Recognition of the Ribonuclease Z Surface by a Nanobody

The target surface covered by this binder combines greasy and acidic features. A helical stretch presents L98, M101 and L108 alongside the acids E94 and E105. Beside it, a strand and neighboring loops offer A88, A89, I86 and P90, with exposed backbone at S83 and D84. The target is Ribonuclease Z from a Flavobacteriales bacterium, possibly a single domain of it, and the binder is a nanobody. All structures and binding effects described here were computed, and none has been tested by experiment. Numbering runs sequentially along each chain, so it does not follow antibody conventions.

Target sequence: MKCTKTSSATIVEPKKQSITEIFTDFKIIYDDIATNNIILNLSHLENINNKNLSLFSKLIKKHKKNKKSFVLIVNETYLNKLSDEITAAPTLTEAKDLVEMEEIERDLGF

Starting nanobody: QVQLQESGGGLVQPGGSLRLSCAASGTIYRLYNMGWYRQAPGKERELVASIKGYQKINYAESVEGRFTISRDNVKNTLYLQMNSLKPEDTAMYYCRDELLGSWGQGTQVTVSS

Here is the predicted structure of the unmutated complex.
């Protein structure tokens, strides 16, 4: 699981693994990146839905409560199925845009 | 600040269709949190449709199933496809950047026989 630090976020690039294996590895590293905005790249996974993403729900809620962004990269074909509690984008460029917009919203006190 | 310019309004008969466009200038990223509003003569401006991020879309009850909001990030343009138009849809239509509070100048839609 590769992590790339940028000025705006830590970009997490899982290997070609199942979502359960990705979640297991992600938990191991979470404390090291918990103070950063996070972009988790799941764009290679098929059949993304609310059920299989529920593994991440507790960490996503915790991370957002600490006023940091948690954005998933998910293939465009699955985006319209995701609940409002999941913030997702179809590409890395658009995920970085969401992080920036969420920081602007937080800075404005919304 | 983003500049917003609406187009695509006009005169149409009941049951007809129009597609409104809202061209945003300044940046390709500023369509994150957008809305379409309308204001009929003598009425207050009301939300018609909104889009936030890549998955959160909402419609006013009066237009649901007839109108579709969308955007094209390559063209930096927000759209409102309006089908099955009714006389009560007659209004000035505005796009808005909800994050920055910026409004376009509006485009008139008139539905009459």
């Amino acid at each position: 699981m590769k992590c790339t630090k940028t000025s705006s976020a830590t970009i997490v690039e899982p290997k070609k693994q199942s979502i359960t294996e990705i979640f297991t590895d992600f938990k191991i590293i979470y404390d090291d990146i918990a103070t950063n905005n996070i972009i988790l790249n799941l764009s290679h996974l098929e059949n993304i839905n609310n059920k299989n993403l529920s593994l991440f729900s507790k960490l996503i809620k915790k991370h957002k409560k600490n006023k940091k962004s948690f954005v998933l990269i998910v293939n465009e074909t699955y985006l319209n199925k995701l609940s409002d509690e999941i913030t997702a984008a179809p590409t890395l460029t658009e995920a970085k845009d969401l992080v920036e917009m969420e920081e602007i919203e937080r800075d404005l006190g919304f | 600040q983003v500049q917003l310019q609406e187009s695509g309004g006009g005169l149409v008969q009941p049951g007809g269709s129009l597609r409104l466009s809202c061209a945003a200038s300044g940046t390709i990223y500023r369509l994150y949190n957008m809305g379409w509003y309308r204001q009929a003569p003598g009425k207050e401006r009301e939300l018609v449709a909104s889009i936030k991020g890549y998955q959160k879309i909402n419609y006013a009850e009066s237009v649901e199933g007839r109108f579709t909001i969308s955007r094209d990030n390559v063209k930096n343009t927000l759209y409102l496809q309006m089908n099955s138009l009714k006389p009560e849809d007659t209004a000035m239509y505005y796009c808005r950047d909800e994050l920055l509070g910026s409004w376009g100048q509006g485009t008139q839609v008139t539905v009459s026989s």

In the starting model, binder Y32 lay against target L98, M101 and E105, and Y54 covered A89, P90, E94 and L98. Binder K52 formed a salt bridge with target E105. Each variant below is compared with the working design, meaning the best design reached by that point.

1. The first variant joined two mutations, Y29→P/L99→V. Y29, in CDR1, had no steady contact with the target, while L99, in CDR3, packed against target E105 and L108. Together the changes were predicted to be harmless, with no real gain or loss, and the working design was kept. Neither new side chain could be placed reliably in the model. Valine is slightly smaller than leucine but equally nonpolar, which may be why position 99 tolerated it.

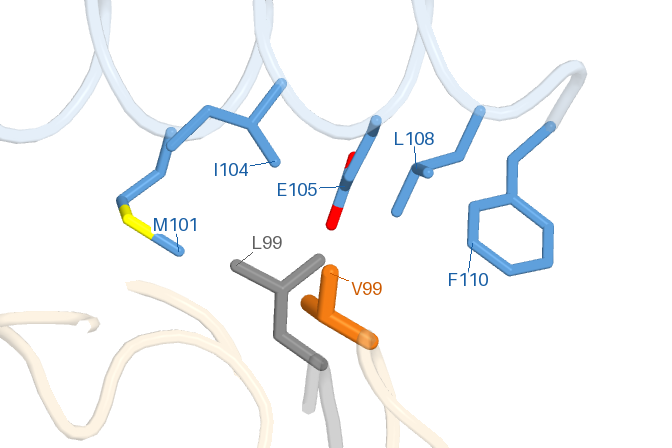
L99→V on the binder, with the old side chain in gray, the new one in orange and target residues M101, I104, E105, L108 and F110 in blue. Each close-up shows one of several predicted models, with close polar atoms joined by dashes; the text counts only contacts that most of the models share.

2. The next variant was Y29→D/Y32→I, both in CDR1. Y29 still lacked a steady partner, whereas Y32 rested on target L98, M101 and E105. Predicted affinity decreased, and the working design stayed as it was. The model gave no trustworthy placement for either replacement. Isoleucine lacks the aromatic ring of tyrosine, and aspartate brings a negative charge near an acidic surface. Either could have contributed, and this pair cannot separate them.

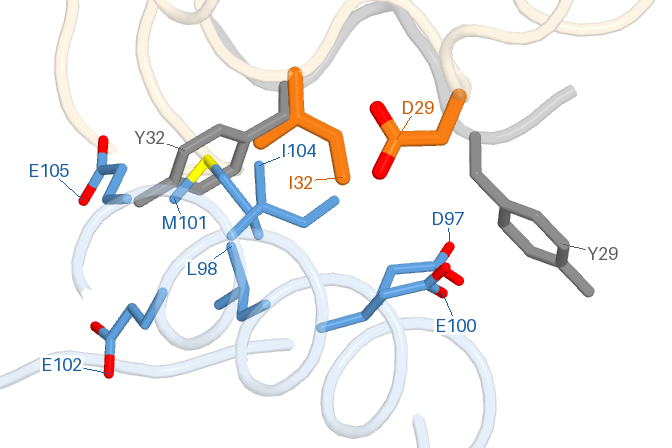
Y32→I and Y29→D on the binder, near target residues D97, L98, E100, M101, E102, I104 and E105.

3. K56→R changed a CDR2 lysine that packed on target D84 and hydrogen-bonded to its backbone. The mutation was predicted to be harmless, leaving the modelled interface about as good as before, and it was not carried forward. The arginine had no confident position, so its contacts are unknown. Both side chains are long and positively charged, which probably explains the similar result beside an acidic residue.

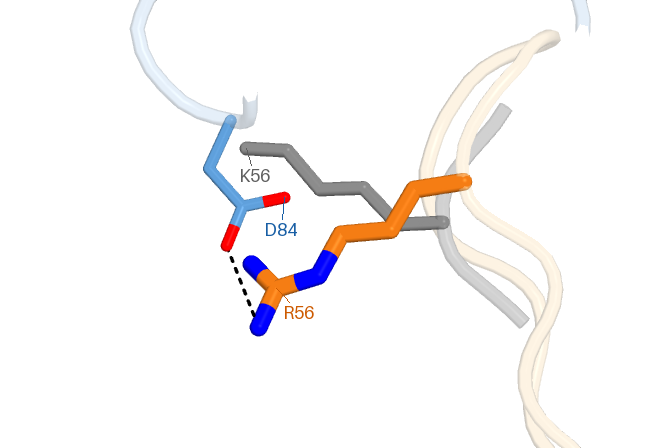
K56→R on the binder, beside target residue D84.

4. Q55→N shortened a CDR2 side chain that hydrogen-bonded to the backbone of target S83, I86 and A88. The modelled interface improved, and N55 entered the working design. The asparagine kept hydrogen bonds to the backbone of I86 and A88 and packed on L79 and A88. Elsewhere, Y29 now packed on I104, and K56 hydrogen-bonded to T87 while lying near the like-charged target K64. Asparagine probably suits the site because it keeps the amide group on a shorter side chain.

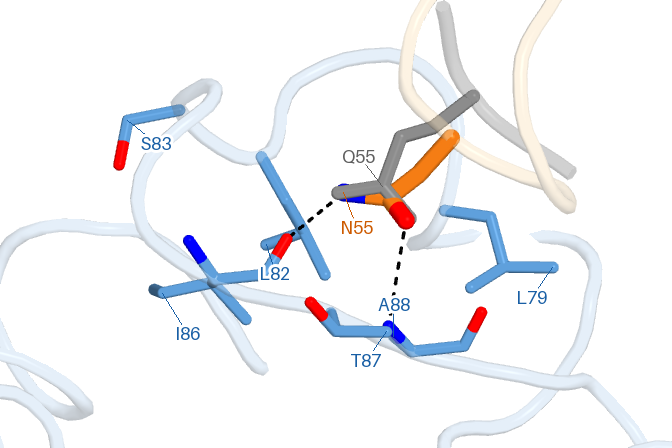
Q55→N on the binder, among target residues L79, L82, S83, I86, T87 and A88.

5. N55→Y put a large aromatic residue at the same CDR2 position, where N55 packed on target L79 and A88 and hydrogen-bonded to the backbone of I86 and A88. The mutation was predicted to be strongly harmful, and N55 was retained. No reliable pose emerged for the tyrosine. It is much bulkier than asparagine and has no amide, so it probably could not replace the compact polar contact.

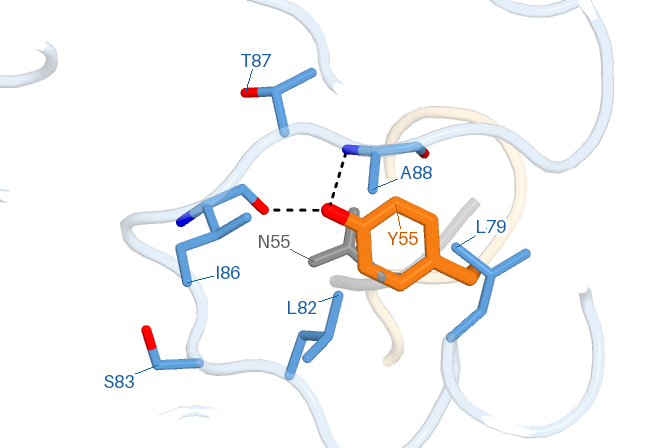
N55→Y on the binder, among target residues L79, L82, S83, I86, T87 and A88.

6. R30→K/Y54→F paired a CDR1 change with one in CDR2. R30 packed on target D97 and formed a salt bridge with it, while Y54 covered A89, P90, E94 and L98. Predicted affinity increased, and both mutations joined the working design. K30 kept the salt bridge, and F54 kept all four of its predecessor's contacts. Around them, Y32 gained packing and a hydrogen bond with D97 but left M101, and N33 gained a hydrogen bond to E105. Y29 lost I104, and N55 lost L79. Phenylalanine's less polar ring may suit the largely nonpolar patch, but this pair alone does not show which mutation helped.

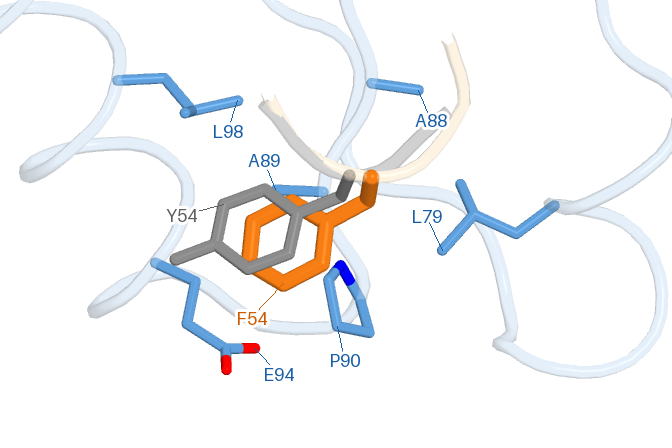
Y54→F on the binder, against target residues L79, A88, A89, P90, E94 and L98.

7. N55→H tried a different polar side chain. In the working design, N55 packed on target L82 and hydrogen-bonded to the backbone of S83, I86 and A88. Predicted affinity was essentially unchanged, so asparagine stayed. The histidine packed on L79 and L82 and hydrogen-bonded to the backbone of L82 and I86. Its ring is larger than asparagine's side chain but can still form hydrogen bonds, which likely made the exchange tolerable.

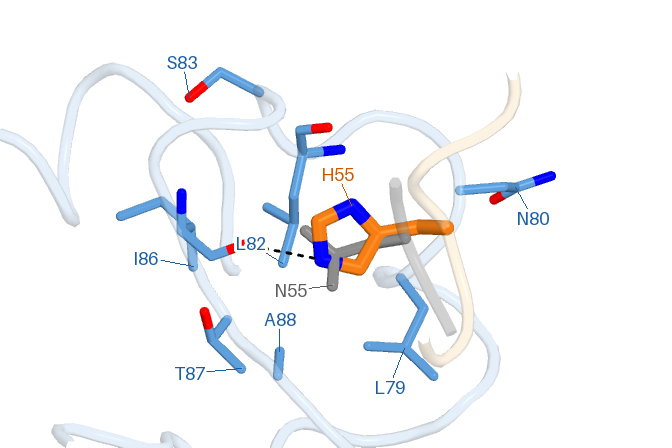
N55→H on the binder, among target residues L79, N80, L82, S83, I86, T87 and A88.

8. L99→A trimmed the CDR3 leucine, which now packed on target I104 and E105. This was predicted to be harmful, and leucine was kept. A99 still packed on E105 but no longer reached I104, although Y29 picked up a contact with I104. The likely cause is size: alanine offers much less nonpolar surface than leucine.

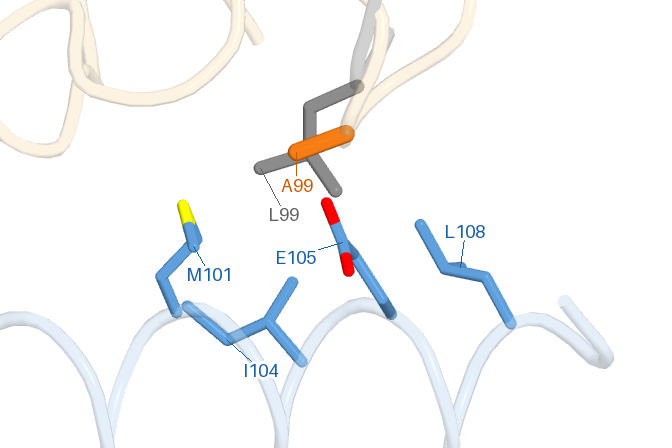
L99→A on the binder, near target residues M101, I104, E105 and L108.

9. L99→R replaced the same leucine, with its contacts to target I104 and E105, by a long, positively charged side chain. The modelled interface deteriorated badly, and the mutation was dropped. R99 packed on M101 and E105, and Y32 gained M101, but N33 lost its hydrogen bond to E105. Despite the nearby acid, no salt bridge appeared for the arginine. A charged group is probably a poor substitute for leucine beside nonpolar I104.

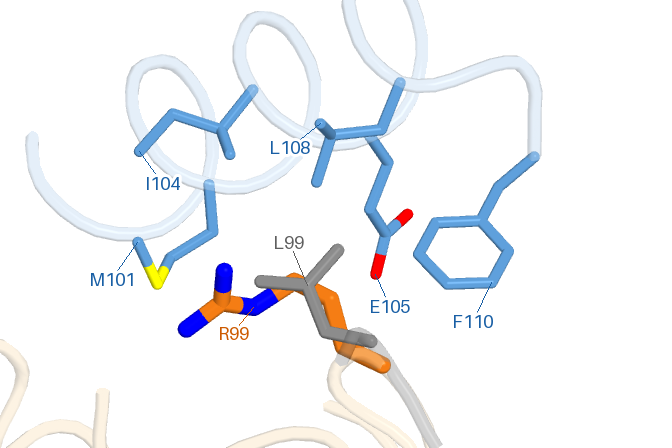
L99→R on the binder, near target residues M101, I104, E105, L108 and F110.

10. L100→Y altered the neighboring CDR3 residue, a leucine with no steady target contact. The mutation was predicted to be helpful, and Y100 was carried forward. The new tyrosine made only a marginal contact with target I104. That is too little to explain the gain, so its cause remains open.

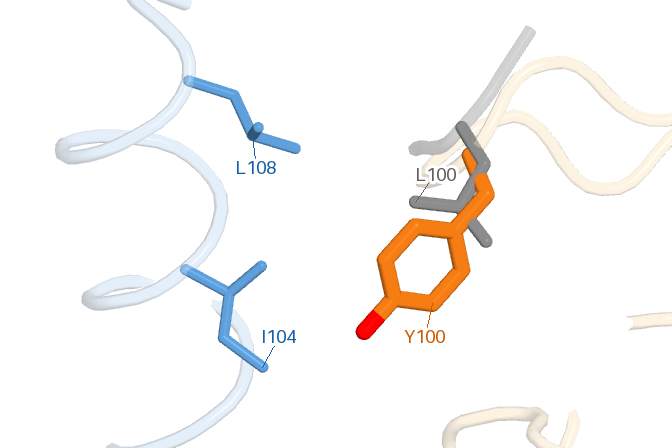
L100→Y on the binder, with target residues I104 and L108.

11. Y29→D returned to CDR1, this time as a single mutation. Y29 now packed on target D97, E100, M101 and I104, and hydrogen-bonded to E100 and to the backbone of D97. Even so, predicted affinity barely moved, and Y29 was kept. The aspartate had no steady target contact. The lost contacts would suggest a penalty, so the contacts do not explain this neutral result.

____

» **WHAT YOU WILL DO**
Taking the material above, give again exactly the lines from the one holding "7. N55→H tried" through the one holding "N55→H on the", with both ends and without pictures.

» **SOLUTION TO THIS PROBLEM**
7. N55→H tried a different polar side chain. In the working design, N55 packed on target L82 and hydrogen-bonded to the backbone of S83, I86 and A88. Predicted affinity was essentially unchanged, so asparagine stayed. The histidine packed on L79 and L82 and hydrogen-bonded to the backbone of L82 and I86. Its ring is larger than asparagine's side chain but can still form hydrogen bonds, which likely made the exchange tolerable.

N55→H on the binder, among target residues L79, N80, L82, S83, I86, T87 and A88.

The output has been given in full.